** Exercise objective **
Lines that include "User" make up the answer; copy all of them from the data below.

** Data to examine **
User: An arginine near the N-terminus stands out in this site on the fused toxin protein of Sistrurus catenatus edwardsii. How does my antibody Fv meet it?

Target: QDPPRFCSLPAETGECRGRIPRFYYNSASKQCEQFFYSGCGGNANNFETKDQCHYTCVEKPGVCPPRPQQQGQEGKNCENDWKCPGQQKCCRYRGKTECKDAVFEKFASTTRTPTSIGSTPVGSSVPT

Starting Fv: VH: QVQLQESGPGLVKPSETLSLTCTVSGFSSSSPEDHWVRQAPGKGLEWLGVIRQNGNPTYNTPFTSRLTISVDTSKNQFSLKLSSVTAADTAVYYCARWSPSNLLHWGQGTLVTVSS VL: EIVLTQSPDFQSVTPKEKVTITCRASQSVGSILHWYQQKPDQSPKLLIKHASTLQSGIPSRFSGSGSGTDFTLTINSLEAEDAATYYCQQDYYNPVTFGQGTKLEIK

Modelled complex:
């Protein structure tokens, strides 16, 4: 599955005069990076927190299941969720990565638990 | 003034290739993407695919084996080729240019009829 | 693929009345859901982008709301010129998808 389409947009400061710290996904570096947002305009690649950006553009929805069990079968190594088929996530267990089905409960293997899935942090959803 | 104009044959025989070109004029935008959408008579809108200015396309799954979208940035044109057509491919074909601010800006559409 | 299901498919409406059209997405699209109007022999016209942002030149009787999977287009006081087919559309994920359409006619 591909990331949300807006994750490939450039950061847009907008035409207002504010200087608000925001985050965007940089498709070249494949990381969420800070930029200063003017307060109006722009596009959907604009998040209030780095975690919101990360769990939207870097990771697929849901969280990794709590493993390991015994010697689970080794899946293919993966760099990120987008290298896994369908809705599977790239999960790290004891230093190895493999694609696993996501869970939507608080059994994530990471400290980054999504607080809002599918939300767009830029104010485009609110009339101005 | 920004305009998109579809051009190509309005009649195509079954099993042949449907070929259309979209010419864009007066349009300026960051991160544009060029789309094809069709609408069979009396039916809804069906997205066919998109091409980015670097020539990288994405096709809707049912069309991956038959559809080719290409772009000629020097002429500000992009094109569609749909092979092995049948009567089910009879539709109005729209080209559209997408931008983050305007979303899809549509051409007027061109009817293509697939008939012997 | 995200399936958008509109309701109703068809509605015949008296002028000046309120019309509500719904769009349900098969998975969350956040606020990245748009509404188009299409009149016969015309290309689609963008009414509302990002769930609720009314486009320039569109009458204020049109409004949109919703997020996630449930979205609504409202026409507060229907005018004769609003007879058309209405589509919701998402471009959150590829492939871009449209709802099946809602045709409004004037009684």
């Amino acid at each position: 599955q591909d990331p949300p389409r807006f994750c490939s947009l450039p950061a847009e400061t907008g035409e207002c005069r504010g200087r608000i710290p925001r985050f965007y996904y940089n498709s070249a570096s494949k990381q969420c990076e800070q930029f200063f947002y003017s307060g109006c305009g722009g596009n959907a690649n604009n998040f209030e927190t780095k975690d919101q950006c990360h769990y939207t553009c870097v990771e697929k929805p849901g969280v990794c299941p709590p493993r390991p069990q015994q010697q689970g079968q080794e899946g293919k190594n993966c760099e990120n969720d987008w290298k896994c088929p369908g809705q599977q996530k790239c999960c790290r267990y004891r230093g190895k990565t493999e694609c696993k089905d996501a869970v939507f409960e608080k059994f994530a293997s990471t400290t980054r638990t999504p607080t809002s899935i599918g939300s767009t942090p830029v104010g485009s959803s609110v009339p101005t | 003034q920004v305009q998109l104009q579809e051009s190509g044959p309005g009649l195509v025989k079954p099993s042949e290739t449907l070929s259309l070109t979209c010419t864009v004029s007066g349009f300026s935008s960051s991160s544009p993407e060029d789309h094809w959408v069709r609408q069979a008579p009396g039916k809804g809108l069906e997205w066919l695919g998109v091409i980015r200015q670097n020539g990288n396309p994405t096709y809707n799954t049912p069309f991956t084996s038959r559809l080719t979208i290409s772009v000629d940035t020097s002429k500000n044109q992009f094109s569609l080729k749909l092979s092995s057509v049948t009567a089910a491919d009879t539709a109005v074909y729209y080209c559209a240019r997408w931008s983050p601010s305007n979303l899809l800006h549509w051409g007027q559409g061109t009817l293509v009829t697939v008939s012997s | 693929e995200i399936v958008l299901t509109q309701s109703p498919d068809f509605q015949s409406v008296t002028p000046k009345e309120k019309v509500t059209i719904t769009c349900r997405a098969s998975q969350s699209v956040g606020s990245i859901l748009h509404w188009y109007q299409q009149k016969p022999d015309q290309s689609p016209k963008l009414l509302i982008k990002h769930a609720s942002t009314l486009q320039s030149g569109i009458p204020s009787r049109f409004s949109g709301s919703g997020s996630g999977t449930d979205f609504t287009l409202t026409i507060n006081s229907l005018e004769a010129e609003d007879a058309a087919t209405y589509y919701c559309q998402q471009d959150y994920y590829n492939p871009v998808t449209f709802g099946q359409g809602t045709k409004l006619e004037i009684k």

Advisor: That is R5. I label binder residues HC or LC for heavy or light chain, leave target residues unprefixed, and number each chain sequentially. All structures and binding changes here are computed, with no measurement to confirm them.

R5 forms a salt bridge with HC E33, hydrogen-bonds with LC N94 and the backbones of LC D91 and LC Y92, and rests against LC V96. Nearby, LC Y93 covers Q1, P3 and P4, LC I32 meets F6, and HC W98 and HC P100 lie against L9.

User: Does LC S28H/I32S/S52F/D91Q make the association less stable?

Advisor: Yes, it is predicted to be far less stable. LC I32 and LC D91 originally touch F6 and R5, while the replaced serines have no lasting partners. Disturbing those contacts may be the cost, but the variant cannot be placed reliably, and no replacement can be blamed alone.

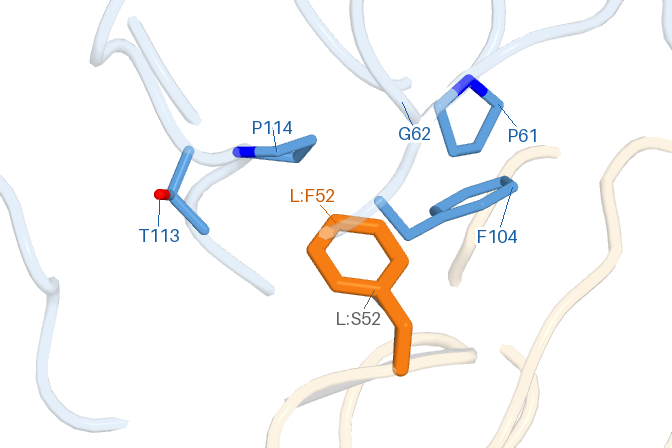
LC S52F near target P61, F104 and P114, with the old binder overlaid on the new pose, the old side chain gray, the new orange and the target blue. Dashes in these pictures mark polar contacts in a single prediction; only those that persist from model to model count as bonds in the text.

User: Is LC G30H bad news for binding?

** Response **
User: An arginine near the N-terminus stands out in this site on the fused toxin protein of Sistrurus catenatus edwardsii. How does my antibody Fv meet it?
User: Does LC S28H/I32S/S52F/D91Q make the association less stable?
User: Is LC G30H bad news for binding?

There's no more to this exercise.